Have you ever shopped for a computer? When deciding which one to purchase, what did you consider: memory, speed, graphics, price? You probably made your selection by comparing similar models side-by-side. The winner probably had everything the other model had and just a bit more. This process is similar to how some college admissions officers decide on who they admit and who they reject. For example, let’s say Student A has a grade point average of 3.9 and an SAT score of 1520, but so does Student B. So, who gets in? This is where student leadership experience can make a big difference.
To succeed in college, a student has to be not only intelligent, but also motivated. Motivation is something that may be hard to judge when looking solely at grade point averages and test scores. A leader is someone who is recognized as resourceful, driven, a problem-solver and dependable; in other words, leaders are motivated.

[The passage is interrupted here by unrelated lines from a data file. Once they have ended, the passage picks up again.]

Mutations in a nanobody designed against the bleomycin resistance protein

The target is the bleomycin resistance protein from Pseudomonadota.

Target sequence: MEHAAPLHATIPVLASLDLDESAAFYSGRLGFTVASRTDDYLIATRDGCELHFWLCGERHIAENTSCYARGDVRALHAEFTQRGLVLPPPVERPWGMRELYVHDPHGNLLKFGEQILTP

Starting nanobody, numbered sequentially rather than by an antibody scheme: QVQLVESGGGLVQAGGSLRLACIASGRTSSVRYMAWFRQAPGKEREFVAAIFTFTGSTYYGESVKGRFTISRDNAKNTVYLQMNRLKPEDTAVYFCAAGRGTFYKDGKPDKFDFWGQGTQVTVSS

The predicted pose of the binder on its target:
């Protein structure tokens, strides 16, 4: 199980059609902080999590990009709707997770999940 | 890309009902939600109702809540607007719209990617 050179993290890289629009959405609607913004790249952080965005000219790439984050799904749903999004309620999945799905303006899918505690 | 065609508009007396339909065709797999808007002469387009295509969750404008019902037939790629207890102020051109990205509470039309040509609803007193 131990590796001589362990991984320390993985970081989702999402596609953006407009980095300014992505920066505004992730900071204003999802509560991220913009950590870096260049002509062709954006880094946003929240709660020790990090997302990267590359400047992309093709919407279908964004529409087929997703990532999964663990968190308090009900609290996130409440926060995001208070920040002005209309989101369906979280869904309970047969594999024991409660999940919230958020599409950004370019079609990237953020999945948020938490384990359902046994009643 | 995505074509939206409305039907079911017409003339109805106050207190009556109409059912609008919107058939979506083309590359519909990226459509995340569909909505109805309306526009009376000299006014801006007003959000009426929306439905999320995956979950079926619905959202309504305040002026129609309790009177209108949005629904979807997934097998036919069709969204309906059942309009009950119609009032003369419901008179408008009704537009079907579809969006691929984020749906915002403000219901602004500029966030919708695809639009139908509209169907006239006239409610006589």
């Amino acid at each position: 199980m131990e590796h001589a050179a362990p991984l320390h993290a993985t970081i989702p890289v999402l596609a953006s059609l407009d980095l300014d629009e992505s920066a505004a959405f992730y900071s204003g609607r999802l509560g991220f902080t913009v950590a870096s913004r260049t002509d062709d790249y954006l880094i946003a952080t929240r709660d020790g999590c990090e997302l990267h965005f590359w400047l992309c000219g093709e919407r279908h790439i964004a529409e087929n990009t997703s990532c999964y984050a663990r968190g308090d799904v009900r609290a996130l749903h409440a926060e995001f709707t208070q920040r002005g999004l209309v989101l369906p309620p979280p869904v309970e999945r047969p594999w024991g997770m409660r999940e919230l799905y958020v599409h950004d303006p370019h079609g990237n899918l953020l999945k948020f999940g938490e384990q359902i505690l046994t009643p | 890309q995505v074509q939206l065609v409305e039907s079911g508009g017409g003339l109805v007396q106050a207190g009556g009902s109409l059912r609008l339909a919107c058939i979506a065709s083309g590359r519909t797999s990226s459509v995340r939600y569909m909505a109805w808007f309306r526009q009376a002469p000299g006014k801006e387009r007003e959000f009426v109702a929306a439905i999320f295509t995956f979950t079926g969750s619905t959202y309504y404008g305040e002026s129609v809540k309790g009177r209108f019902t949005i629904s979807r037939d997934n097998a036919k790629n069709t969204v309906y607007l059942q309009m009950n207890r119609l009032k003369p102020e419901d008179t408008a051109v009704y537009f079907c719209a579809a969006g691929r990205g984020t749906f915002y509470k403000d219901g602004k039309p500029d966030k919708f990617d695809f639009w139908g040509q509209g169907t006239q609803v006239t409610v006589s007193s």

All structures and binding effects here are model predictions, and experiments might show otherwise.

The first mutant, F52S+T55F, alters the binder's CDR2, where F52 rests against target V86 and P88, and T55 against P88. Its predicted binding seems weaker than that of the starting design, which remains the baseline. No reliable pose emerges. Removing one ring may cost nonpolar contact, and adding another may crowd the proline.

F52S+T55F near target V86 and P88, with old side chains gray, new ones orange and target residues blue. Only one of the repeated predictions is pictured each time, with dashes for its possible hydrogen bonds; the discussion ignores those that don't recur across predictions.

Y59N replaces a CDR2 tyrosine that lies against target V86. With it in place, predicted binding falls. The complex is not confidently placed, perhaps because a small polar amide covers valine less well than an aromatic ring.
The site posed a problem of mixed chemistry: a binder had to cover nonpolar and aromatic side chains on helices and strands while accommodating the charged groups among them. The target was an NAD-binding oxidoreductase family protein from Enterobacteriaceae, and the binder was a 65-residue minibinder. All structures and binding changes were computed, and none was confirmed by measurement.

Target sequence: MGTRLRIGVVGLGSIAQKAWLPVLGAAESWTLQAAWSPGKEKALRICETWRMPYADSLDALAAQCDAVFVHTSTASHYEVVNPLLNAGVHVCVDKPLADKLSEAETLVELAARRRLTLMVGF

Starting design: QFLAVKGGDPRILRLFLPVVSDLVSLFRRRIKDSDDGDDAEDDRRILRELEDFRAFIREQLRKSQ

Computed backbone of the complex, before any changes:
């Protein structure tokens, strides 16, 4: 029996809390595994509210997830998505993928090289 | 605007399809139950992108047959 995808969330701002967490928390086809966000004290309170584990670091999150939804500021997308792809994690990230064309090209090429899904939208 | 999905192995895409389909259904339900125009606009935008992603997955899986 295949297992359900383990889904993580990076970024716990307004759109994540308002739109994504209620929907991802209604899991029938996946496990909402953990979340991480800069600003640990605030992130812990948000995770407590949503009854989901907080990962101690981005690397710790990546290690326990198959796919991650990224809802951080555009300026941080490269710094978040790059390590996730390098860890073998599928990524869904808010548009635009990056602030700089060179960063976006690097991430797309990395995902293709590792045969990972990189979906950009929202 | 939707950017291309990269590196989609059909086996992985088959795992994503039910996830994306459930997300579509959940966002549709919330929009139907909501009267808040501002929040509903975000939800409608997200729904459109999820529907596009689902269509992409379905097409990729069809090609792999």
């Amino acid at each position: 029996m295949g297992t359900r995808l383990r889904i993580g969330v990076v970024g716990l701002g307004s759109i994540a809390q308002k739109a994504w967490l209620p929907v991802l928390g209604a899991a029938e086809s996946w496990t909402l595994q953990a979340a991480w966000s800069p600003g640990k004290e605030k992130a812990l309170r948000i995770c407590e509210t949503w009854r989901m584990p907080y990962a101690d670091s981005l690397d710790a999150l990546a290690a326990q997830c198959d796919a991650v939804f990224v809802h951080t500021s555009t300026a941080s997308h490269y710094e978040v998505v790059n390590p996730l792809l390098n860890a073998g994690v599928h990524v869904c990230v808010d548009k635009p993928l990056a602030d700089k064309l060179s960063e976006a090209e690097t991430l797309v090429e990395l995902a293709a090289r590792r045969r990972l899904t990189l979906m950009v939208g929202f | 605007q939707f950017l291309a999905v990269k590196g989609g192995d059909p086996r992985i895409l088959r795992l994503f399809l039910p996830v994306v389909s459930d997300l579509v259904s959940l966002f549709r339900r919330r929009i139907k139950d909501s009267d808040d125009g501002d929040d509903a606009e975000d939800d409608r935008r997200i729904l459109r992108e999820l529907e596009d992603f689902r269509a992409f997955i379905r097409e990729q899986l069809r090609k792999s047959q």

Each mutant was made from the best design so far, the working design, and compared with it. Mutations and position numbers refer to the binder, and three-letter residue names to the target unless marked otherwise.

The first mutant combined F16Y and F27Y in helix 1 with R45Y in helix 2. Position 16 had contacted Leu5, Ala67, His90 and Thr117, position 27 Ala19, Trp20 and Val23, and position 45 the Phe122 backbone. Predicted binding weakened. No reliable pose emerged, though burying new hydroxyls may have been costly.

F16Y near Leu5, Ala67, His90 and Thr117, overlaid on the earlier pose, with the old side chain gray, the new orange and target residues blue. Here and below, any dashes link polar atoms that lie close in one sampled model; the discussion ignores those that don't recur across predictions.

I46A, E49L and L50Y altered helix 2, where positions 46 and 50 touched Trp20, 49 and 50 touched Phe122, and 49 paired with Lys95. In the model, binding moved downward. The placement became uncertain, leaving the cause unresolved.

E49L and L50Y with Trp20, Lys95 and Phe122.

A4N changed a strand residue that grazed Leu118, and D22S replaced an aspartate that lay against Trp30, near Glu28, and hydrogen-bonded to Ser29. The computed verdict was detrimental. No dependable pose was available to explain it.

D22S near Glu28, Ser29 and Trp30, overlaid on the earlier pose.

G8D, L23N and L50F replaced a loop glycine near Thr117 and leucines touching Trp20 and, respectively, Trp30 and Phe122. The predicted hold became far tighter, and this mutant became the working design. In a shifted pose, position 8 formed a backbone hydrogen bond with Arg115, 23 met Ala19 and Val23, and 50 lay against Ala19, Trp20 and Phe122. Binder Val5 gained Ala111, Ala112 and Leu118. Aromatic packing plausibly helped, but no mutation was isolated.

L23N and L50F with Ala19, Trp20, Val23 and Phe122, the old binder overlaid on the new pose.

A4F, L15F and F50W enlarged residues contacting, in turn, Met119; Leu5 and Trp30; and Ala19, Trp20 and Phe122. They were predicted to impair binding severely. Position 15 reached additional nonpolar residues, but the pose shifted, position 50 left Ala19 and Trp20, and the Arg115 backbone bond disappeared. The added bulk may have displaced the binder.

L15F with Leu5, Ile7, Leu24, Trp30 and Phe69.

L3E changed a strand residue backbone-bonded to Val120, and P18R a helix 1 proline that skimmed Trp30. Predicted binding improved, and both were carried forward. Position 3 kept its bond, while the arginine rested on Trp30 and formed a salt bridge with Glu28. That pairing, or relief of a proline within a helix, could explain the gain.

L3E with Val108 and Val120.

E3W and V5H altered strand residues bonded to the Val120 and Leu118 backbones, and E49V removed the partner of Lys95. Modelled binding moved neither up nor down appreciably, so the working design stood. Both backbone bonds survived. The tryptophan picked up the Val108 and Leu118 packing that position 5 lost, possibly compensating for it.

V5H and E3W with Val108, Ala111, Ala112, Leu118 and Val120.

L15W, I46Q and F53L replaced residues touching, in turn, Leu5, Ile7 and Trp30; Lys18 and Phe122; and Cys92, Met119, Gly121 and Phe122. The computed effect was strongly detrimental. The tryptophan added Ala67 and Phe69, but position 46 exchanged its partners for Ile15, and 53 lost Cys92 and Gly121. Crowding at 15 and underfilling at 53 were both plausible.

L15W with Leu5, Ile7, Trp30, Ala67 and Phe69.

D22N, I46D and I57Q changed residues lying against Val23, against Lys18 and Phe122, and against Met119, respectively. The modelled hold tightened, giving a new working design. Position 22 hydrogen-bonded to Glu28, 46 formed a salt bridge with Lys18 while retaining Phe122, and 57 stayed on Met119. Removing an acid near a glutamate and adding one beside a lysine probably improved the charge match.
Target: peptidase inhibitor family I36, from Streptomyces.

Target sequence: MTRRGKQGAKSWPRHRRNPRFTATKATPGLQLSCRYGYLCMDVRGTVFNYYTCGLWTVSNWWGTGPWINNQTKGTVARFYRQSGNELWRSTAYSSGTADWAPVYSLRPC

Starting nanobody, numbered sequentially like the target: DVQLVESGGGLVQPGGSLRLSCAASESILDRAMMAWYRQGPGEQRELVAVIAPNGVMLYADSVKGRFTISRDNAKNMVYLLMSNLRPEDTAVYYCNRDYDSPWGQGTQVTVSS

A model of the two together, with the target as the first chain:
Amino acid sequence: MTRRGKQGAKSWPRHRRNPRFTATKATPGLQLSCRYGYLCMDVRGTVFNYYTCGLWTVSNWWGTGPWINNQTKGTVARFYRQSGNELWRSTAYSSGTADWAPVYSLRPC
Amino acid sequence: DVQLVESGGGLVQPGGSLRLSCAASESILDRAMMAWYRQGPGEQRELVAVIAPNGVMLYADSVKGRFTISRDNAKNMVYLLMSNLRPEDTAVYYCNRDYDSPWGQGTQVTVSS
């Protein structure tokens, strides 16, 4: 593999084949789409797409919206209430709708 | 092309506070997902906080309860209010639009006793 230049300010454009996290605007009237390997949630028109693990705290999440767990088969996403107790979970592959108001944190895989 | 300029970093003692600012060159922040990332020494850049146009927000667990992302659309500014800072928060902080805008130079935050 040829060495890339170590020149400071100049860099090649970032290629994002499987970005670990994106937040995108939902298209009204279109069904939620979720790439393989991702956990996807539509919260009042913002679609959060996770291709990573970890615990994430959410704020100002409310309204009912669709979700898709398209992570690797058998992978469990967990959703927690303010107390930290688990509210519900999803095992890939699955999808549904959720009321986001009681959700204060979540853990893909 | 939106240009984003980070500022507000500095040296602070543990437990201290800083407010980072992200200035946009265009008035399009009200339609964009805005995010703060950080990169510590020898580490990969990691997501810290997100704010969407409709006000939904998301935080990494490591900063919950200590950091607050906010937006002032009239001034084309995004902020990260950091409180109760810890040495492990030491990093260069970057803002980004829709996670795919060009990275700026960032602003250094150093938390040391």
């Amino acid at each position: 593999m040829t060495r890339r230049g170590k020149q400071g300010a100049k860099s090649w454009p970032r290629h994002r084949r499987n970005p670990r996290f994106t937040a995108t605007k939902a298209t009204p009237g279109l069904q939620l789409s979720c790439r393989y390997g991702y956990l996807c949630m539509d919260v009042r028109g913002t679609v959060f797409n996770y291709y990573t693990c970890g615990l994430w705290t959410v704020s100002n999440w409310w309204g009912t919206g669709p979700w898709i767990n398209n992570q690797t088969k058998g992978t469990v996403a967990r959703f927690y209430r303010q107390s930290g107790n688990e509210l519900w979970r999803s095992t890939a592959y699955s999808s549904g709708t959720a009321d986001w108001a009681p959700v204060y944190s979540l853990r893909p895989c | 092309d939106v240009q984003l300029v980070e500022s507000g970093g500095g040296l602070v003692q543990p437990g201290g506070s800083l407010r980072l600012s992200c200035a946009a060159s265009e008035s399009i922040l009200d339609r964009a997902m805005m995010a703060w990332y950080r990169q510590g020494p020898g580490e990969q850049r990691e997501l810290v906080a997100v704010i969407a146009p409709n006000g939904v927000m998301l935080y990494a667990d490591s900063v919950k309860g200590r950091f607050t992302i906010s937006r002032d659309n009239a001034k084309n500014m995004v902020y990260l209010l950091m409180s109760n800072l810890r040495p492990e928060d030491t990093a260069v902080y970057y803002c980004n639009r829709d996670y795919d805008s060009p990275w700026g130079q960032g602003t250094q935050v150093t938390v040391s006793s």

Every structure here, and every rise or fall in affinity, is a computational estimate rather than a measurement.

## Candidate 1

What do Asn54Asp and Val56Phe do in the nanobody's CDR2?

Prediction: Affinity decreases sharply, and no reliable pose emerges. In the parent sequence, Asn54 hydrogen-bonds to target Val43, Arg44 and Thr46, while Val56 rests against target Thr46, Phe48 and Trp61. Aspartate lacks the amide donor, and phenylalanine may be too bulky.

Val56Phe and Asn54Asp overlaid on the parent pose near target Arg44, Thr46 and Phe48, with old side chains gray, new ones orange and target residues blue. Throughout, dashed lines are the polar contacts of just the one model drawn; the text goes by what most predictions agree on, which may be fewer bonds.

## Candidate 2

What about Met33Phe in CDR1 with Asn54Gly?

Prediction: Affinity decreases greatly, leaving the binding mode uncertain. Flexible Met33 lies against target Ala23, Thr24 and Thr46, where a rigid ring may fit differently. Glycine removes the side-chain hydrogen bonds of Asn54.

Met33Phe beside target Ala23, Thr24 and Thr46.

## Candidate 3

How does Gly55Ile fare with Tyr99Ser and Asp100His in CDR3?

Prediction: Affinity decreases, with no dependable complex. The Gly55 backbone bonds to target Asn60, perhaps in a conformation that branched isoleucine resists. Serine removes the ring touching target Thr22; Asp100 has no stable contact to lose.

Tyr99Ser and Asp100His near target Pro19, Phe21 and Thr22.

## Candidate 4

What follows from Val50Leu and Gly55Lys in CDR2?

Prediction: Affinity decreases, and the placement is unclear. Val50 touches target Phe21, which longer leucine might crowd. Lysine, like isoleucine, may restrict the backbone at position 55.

Students with evidence of leadership experience are very attractive to college admissions officers.
Here are a few examples of how you can take on a leadership role during your high school years:
The main thing to remember is quality over quantity. It won’t necessarily impress the admissions panel if you spend a few hours at a dozen different activities during your senior year of high school. Instead, begin early (even 9th or 10th grade) and get involved with activities and clubs that truly interest you. By making a long-term commitment and moving up the ranks in leadership over the course of your high school career, you’ll demonstrate that you are able to succeed both inside and outside of the classroom. Another thing to remember is that you don’t necessarily need to be the top dog to be considered a leader. Joining a charity committee, writing for the paper or mentoring a middle school student would all be considered leadership roles, even though they don’t carry titles like “president” or “captain.” Just be sure you maintain your grades along the way too.
When trying to standout from all the other college applicants, set yourself apart by taking on a leadership role at your school or in your community. It may be your ticket to getting admitted to the school of your choice.